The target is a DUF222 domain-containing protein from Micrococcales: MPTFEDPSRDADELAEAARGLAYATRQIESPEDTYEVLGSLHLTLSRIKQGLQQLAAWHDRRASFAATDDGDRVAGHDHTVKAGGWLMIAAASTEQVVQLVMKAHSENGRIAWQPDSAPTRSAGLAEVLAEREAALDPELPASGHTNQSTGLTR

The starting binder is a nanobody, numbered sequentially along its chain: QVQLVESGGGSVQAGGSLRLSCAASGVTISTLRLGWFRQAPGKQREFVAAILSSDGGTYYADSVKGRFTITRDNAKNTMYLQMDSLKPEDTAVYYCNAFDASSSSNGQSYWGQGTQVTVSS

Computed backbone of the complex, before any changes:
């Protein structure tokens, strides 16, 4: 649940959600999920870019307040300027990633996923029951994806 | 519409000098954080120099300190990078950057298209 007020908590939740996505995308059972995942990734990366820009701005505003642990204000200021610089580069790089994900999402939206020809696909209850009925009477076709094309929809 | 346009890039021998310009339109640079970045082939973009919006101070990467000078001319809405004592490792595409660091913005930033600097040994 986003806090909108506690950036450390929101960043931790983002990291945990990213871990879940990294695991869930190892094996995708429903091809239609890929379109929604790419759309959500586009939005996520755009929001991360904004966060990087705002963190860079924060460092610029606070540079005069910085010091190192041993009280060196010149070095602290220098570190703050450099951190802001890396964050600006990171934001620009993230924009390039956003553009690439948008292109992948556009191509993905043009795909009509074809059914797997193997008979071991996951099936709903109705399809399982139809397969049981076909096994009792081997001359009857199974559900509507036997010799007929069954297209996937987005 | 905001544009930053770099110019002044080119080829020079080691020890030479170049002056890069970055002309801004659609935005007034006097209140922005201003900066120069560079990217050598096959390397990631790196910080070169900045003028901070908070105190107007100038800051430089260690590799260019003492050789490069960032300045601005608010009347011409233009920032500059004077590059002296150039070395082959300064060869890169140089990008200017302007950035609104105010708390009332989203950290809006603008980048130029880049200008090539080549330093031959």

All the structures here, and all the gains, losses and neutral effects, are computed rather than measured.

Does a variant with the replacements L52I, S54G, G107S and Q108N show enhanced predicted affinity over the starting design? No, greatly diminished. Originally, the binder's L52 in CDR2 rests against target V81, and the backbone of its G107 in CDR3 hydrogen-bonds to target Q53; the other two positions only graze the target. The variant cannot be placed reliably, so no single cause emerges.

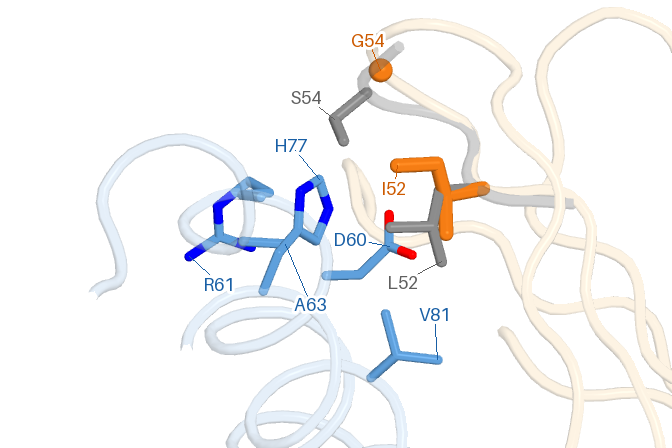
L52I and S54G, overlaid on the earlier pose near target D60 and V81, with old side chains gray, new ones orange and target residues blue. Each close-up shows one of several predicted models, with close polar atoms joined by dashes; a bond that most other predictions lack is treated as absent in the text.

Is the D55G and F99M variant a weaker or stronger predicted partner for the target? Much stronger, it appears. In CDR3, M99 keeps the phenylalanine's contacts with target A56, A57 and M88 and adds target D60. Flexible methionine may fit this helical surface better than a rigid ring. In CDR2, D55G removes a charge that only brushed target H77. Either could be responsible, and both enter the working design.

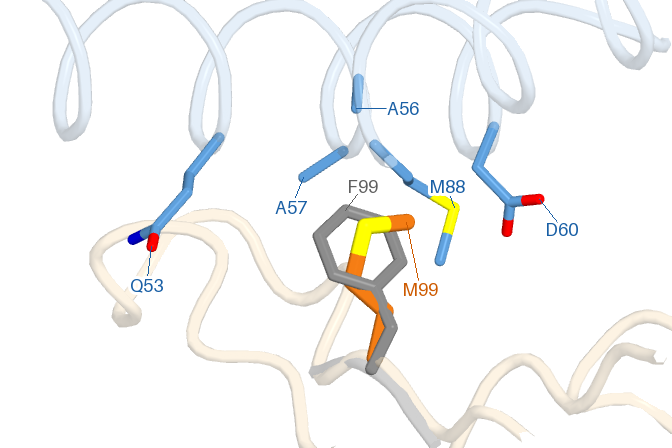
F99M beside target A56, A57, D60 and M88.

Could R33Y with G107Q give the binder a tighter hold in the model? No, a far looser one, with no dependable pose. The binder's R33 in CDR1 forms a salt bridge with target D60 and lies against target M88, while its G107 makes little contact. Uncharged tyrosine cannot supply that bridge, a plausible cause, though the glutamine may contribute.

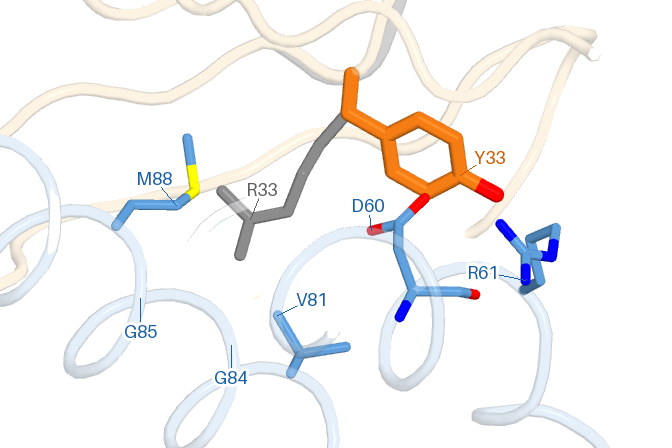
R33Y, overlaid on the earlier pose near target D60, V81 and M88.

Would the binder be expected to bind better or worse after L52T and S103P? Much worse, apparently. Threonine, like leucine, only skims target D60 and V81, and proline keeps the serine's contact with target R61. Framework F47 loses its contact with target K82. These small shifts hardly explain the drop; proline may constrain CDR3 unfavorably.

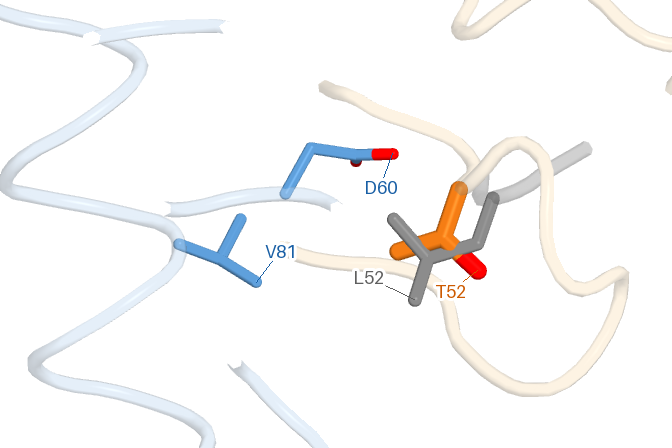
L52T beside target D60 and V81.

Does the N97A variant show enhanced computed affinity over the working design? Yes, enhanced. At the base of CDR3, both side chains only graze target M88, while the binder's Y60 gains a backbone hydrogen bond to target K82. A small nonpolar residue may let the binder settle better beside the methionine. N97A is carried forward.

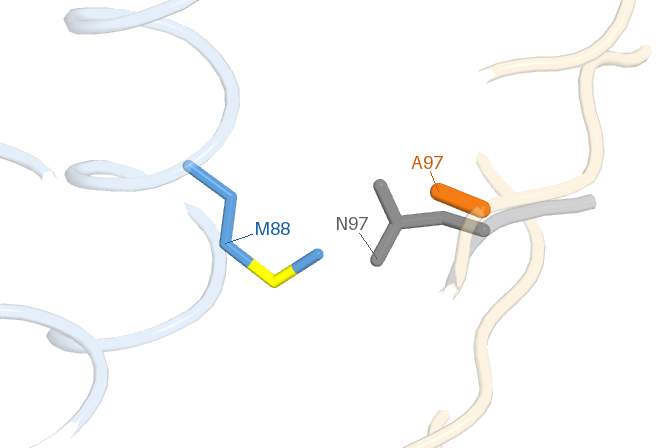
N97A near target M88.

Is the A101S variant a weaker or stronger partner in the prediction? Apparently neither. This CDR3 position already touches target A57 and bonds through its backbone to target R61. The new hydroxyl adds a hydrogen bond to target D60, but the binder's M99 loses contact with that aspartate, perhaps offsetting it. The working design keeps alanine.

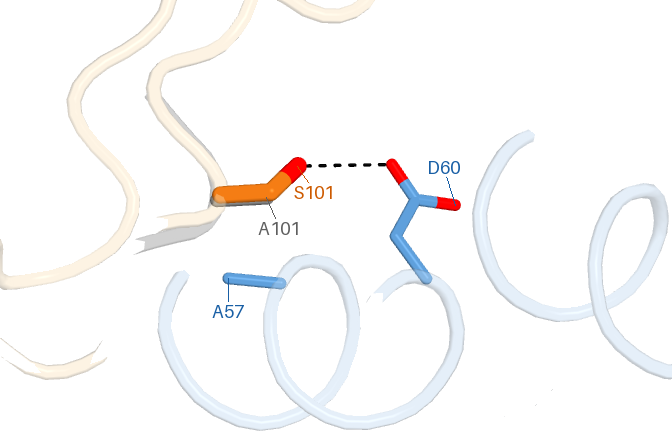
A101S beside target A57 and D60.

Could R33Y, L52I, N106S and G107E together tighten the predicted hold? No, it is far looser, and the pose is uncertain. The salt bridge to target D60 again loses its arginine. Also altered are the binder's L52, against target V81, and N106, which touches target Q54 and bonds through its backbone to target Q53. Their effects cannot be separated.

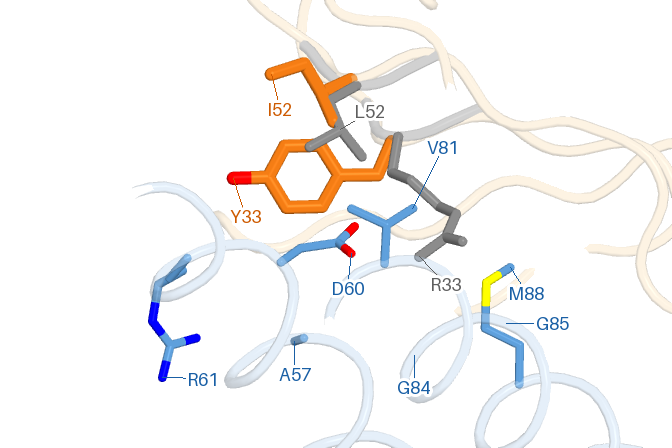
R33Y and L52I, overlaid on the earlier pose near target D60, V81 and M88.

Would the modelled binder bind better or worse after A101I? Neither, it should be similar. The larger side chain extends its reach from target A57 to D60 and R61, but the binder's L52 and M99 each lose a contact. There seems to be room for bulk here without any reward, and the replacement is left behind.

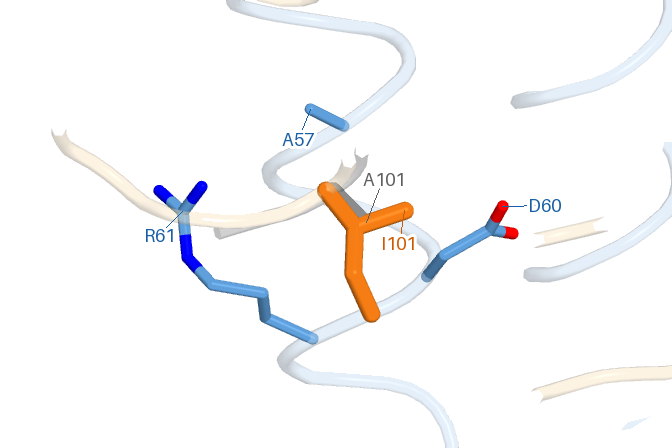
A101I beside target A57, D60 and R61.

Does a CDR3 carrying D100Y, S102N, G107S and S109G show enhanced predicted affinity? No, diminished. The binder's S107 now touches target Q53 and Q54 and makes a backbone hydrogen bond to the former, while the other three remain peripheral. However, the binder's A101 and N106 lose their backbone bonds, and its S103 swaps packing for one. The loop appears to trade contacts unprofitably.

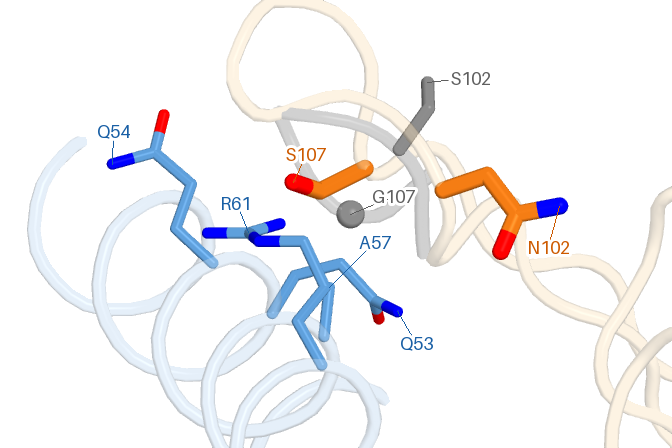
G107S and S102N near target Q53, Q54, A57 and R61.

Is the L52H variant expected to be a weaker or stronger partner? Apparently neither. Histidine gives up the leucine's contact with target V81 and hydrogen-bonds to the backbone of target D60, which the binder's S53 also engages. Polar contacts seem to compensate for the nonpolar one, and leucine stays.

□ □ □ □ □ □ □

THE PROBLEM: In the entries above, the lines from the one bearing "The starting binder" up to and including the one bearing "Computed backbone of" should be transcribed exactly; no other line is wanted.

OUTPUT FOR THIS TASK:
The starting binder is a nanobody, numbered sequentially along its chain: QVQLVESGGGSVQAGGSLRLSCAASGVTISTLRLGWFRQAPGKQREFVAAILSSDGGTYYADSVKGRFTITRDNAKNTMYLQMDSLKPEDTAVYYCNAFDASSSSNGQSYWGQGTQVTVSS

Computed backbone of the complex, before any changes:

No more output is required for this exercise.